[TASK TO COMPLETE]: Return, with both end lines included, exactly what the data below holds from the line with "F109L is shown" through the line with "Scientist: How does D55Y+D59L", though not the pictures.

[DATA EXTRACTS]:
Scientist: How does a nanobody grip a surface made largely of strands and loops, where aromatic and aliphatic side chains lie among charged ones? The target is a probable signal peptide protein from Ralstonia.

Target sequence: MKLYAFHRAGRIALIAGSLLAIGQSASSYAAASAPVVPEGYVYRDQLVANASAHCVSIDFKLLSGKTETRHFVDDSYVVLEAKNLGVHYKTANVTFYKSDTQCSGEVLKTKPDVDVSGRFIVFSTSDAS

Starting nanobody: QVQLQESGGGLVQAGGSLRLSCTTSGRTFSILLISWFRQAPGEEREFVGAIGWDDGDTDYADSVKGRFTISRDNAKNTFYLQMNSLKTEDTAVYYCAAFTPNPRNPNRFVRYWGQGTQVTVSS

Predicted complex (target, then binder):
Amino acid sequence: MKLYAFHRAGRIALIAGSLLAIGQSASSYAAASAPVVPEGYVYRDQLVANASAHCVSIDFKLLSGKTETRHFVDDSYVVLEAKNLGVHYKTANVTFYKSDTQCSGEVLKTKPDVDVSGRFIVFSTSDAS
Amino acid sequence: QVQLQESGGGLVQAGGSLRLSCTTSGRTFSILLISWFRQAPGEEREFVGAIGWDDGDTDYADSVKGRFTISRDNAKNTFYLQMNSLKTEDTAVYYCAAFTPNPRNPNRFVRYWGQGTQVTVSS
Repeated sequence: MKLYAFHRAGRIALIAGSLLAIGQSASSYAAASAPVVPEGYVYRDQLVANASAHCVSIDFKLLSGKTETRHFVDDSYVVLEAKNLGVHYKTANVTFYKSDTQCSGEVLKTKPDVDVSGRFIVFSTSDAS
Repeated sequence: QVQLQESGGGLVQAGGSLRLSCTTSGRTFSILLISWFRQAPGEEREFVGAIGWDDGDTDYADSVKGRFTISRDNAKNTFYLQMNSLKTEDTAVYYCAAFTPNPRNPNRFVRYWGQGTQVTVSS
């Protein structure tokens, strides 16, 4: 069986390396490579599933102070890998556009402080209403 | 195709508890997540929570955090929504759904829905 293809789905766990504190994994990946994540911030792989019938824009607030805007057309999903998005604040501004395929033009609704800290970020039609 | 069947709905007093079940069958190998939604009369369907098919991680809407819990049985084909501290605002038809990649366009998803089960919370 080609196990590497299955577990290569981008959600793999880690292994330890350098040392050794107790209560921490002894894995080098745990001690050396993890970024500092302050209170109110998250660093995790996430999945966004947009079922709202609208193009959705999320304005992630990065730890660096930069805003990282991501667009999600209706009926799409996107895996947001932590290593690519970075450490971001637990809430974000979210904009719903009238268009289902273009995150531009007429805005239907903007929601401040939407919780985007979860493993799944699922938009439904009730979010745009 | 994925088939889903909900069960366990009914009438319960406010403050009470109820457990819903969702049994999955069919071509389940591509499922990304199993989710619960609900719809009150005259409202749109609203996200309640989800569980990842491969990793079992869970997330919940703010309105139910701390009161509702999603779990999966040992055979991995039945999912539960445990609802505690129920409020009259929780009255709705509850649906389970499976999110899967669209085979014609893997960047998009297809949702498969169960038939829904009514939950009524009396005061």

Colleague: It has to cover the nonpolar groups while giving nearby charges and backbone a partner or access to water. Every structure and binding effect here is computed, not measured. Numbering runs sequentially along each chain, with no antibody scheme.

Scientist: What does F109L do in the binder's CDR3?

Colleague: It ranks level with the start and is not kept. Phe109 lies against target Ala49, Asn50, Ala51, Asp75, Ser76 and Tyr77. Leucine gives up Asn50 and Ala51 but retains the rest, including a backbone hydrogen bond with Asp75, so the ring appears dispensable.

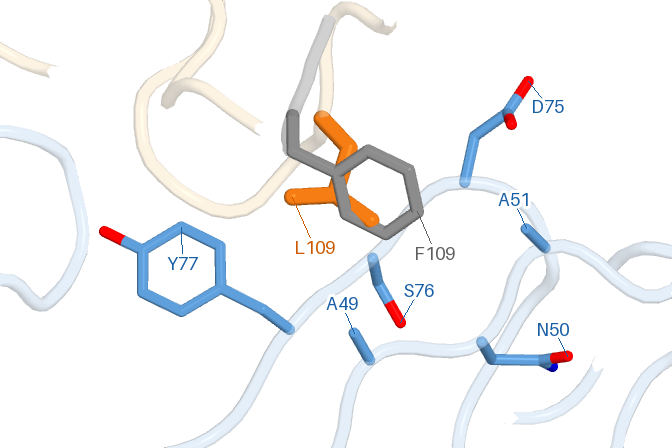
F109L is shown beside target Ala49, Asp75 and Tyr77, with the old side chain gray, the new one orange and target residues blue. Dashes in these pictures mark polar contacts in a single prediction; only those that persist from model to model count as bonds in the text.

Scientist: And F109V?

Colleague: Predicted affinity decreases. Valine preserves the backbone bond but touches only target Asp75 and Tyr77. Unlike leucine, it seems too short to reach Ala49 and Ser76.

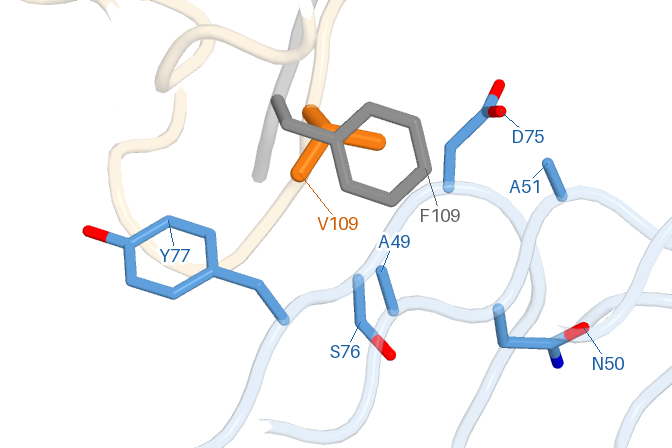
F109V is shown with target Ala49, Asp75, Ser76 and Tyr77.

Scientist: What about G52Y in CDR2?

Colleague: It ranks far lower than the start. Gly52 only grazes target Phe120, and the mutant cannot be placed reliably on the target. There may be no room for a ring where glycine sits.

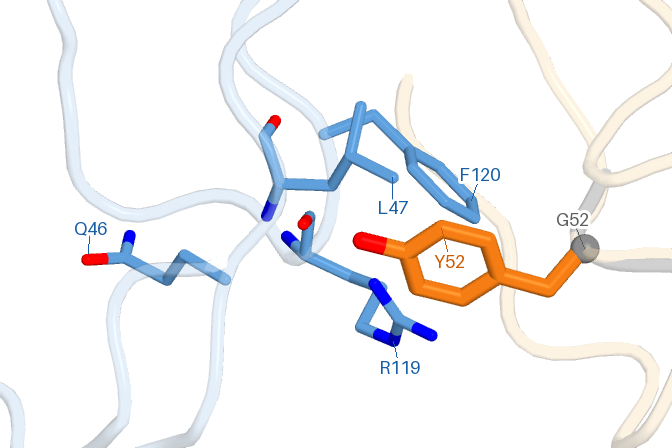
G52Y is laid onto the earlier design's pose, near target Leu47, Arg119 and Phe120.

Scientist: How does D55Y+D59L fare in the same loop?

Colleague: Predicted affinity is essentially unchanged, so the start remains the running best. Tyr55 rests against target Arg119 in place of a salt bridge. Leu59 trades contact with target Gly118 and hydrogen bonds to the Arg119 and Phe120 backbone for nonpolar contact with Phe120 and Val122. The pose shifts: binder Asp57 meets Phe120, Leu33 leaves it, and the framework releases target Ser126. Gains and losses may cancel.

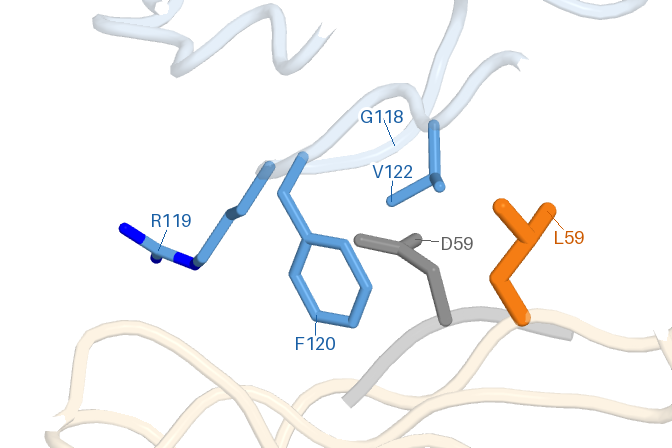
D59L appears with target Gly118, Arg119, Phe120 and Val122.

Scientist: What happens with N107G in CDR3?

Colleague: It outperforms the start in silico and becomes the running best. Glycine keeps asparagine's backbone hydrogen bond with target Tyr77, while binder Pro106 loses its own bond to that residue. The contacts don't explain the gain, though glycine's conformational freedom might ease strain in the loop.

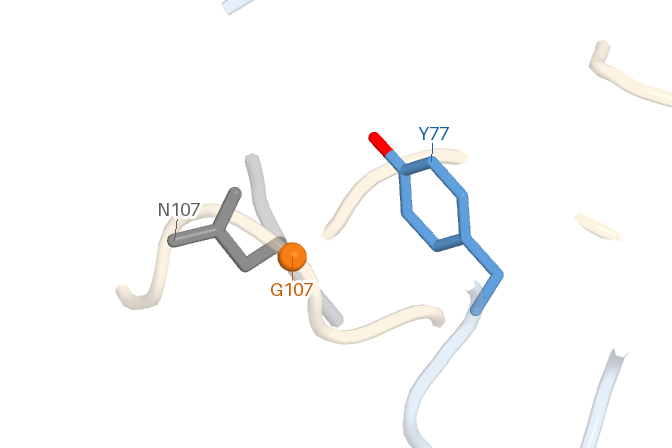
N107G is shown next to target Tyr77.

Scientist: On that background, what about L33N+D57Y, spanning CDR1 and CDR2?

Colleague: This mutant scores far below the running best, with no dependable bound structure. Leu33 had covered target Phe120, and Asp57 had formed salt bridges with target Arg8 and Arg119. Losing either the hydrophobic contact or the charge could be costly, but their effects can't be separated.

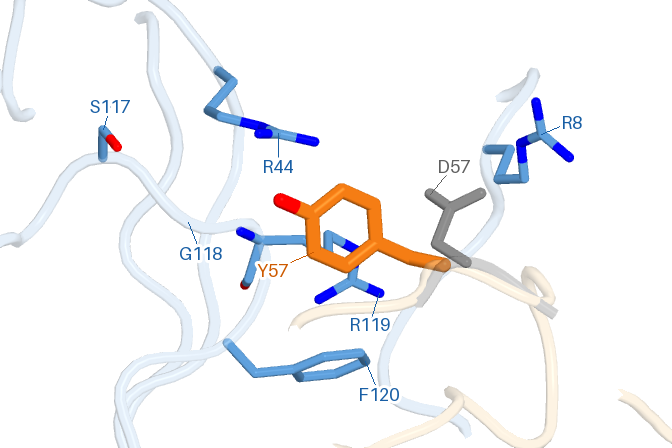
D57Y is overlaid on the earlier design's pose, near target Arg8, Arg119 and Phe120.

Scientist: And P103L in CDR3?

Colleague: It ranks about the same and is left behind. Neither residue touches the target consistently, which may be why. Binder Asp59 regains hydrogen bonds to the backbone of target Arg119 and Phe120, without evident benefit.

[YOUR RESPONSE]:
F109L is shown beside target Ala49, Asp75 and Tyr77, with the old side chain gray, the new one orange and target residues blue. Dashes in these pictures mark polar contacts in a single prediction; only those that persist from model to model count as bonds in the text.

Scientist: And F109V?

Colleague: Predicted affinity decreases. Valine preserves the backbone bond but touches only target Asp75 and Tyr77. Unlike leucine, it seems too short to reach Ala49 and Ser76.

F109V is shown with target Ala49, Asp75, Ser76 and Tyr77.

Scientist: What about G52Y in CDR2?

Colleague: It ranks far lower than the start. Gly52 only grazes target Phe120, and the mutant cannot be placed reliably on the target. There may be no room for a ring where glycine sits.

G52Y is laid onto the earlier design's pose, near target Leu47, Arg119 and Phe120.

Scientist: How does D55Y+D59L fare in the same loop?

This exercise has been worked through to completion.